Exercise requirements – All entries are to be copied verbatim, while the pictures stay out.

..............................

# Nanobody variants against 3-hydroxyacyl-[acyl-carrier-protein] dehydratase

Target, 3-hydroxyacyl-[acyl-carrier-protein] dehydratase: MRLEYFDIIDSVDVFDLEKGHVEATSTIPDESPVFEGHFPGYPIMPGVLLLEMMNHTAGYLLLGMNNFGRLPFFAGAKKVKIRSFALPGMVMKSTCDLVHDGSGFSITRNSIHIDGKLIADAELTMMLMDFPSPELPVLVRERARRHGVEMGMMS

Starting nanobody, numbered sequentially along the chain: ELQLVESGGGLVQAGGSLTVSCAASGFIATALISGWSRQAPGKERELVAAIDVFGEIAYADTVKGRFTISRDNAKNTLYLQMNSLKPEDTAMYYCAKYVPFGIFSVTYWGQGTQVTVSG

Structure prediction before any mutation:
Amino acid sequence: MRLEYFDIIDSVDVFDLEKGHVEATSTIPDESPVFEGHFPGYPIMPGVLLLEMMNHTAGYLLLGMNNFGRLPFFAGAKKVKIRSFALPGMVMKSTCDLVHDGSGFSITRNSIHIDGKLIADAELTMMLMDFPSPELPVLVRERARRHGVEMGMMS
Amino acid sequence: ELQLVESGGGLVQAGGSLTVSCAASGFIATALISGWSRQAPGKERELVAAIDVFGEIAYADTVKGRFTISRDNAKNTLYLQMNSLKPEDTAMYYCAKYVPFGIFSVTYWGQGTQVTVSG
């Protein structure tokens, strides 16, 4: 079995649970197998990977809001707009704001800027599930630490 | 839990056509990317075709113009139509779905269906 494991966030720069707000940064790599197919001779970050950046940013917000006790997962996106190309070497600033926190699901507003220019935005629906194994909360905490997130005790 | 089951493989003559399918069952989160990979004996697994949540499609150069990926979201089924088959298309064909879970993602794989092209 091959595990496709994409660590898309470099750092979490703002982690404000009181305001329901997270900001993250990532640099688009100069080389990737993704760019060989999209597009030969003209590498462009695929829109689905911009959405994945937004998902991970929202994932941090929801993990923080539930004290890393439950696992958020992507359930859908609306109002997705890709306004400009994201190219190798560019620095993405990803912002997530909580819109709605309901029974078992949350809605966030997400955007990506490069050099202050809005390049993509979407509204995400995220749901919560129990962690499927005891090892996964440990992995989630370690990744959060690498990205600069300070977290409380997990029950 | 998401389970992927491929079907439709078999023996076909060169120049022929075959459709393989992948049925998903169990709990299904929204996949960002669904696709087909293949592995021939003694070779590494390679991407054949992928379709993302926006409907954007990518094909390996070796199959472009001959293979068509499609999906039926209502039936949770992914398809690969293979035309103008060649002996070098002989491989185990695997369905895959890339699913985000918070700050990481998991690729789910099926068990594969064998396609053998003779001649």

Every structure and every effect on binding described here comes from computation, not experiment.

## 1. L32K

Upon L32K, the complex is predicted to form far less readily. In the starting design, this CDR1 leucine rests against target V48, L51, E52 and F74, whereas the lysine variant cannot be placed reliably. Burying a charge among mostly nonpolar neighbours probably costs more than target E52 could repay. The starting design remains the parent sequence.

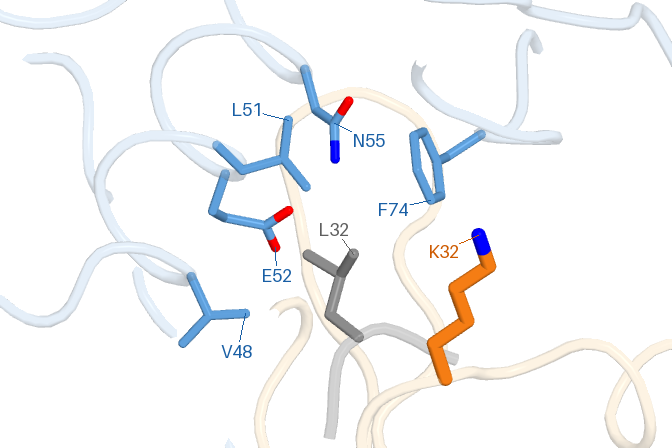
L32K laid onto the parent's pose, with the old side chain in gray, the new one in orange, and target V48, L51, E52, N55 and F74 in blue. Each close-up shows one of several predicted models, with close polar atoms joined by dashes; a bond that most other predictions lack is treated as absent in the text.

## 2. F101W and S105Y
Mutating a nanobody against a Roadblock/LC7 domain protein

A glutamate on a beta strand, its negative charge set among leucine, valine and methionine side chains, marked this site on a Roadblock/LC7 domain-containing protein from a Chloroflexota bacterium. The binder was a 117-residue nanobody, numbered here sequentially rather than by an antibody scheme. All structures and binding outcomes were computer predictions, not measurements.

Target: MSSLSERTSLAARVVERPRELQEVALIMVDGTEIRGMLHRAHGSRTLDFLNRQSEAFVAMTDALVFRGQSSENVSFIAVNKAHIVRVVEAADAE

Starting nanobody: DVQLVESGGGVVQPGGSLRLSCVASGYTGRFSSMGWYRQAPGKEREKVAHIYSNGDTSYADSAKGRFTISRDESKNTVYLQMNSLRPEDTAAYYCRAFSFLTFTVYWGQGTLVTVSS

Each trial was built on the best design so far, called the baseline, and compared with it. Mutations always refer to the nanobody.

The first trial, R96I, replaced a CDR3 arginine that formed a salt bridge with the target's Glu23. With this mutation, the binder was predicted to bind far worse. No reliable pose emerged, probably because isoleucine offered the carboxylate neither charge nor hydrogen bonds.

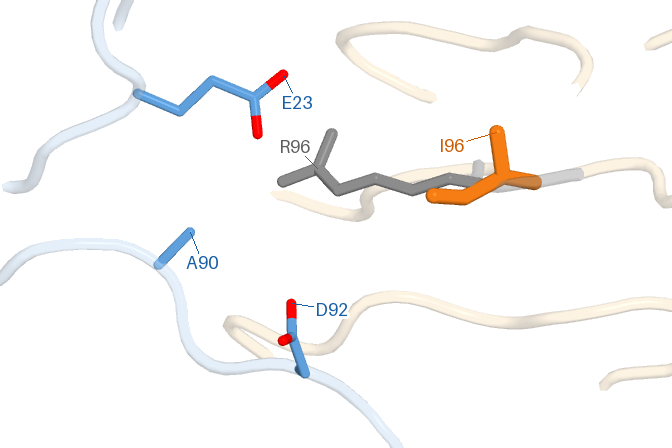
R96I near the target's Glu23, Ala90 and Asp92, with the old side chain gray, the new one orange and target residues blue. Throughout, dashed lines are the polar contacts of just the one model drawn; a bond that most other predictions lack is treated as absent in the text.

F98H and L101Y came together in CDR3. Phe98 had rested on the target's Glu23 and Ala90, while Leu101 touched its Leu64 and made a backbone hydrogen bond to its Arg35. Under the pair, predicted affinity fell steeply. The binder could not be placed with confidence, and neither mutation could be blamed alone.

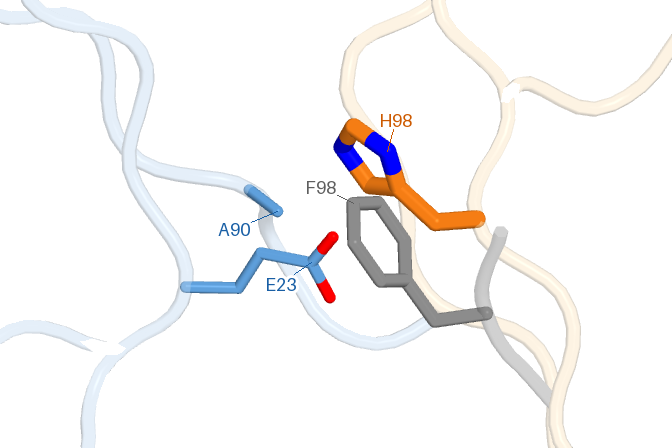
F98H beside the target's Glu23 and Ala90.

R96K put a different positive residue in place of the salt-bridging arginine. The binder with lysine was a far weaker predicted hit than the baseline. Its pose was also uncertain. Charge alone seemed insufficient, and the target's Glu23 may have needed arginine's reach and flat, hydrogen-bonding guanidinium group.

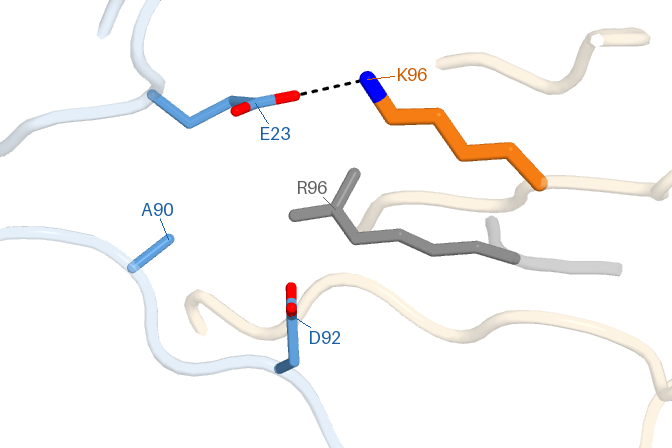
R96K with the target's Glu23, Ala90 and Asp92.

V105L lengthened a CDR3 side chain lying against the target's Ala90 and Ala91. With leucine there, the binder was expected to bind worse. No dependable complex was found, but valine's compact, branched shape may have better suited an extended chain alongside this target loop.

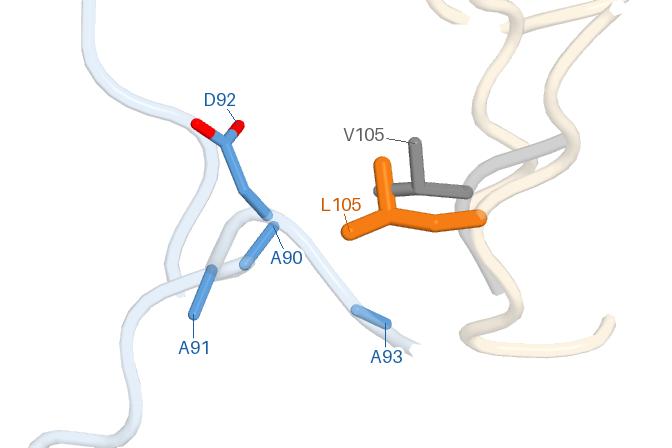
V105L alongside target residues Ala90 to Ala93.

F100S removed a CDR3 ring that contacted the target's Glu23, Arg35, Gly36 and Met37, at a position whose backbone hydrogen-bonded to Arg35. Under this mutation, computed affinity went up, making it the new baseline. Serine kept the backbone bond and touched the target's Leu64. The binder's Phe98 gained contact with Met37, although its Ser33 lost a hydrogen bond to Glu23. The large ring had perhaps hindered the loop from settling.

..............................

Answer section –
# Nanobody variants against 3-hydroxyacyl-[acyl-carrier-protein] dehydratase

Target, 3-hydroxyacyl-[acyl-carrier-protein] dehydratase: MRLEYFDIIDSVDVFDLEKGHVEATSTIPDESPVFEGHFPGYPIMPGVLLLEMMNHTAGYLLLGMNNFGRLPFFAGAKKVKIRSFALPGMVMKSTCDLVHDGSGFSITRNSIHIDGKLIADAELTMMLMDFPSPELPVLVRERARRHGVEMGMMS

Starting nanobody, numbered sequentially along the chain: ELQLVESGGGLVQAGGSLTVSCAASGFIATALISGWSRQAPGKERELVAAIDVFGEIAYADTVKGRFTISRDNAKNTLYLQMNSLKPEDTAMYYCAKYVPFGIFSVTYWGQGTQVTVSG

Structure prediction before any mutation:
Amino acid sequence: MRLEYFDIIDSVDVFDLEKGHVEATSTIPDESPVFEGHFPGYPIMPGVLLLEMMNHTAGYLLLGMNNFGRLPFFAGAKKVKIRSFALPGMVMKSTCDLVHDGSGFSITRNSIHIDGKLIADAELTMMLMDFPSPELPVLVRERARRHGVEMGMMS
Amino acid sequence: ELQLVESGGGLVQAGGSLTVSCAASGFIATALISGWSRQAPGKERELVAAIDVFGEIAYADTVKGRFTISRDNAKNTLYLQMNSLKPEDTAMYYCAKYVPFGIFSVTYWGQGTQVTVSG
């Protein structure tokens, strides 16, 4: 079995649970197998990977809001707009704001800027599930630490 | 839990056509990317075709113009139509779905269906 494991966030720069707000940064790599197919001779970050950046940013917000006790997962996106190309070497600033926190699901507003220019935005629906194994909360905490997130005790 | 089951493989003559399918069952989160990979004996697994949540499609150069990926979201089924088959298309064909879970993602794989092209 091959595990496709994409660590898309470099750092979490703002982690404000009181305001329901997270900001993250990532640099688009100069080389990737993704760019060989999209597009030969003209590498462009695929829109689905911009959405994945937004998902991970929202994932941090929801993990923080539930004290890393439950696992958020992507359930859908609306109002997705890709306004400009994201190219190798560019620095993405990803912002997530909580819109709605309901029974078992949350809605966030997400955007990506490069050099202050809005390049993509979407509204995400995220749901919560129990962690499927005891090892996964440990992995989630370690990744959060690498990205600069300070977290409380997990029950 | 998401389970992927491929079907439709078999023996076909060169120049022929075959459709393989992948049925998903169990709990299904929204996949960002669904696709087909293949592995021939003694070779590494390679991407054949992928379709993302926006409907954007990518094909390996070796199959472009001959293979068509499609999906039926209502039936949770992914398809690969293979035309103008060649002996070098002989491989185990695997369905895959890339699913985000918070700050990481998991690729789910099926068990594969064998396609053998003779001649």

Every structure and every effect on binding described here comes from computation, not experiment.

## 1. L32K

Upon L32K, the complex is predicted to form far less readily. In the starting design, this CDR1 leucine rests against target V48, L51, E52 and F74, whereas the lysine variant cannot be placed reliably. Burying a charge among mostly nonpolar neighbours probably costs more than target E52 could repay. The starting design remains the parent sequence.

L32K laid onto the parent's pose, with the old side chain in gray, the new one in orange, and target V48, L51, E52, N55 and F74 in blue. Each close-up shows one of several predicted models, with close polar atoms joined by dashes; a bond that most other predictions lack is treated as absent in the text.

## 2. F101W and S105Y
Mutating a nanobody against a Roadblock/LC7 domain protein

A glutamate on a beta strand, its negative charge set among leucine, valine and methionine side chains, marked this site on a Roadblock/LC7 domain-containing protein from a Chloroflexota bacterium. The binder was a 117-residue nanobody, numbered here sequentially rather than by an antibody scheme. All structures and binding outcomes were computer predictions, not measurements.

Target: MSSLSERTSLAARVVERPRELQEVALIMVDGTEIRGMLHRAHGSRTLDFLNRQSEAFVAMTDALVFRGQSSENVSFIAVNKAHIVRVVEAADAE

Starting nanobody: DVQLVESGGGVVQPGGSLRLSCVASGYTGRFSSMGWYRQAPGKEREKVAHIYSNGDTSYADSAKGRFTISRDESKNTVYLQMNSLRPEDTAAYYCRAFSFLTFTVYWGQGTLVTVSS

Each trial was built on the best design so far, called the baseline, and compared with it. Mutations always refer to the nanobody.

The first trial, R96I, replaced a CDR3 arginine that formed a salt bridge with the target's Glu23. With this mutation, the binder was predicted to bind far worse. No reliable pose emerged, probably because isoleucine offered the carboxylate neither charge nor hydrogen bonds.

R96I near the target's Glu23, Ala90 and Asp92, with the old side chain gray, the new one orange and target residues blue. Throughout, dashed lines are the polar contacts of just the one model drawn; a bond that most other predictions lack is treated as absent in the text.

F98H and L101Y came together in CDR3. Phe98 had rested on the target's Glu23 and Ala90, while Leu101 touched its Leu64 and made a backbone hydrogen bond to its Arg35. Under the pair, predicted affinity fell steeply. The binder could not be placed with confidence, and neither mutation could be blamed alone.

F98H beside the target's Glu23 and Ala90.

R96K put a different positive residue in place of the salt-bridging arginine. The binder with lysine was a far weaker predicted hit than the baseline. Its pose was also uncertain. Charge alone seemed insufficient, and the target's Glu23 may have needed arginine's reach and flat, hydrogen-bonding guanidinium group.

R96K with the target's Glu23, Ala90 and Asp92.

V105L lengthened a CDR3 side chain lying against the target's Ala90 and Ala91. With leucine there, the binder was expected to bind worse. No dependable complex was found, but valine's compact, branched shape may have better suited an extended chain alongside this target loop.

V105L alongside target residues Ala90 to Ala93.

F100S removed a CDR3 ring that contacted the target's Glu23, Arg35, Gly36 and Met37, at a position whose backbone hydrogen-bonded to Arg35. Under this mutation, computed affinity went up, making it the new baseline. Serine kept the backbone bond and touched the target's Leu64. The binder's Phe98 gained contact with Met37, although its Ser33 lost a hydrogen bond to Glu23. The large ring had perhaps hindered the loop from settling.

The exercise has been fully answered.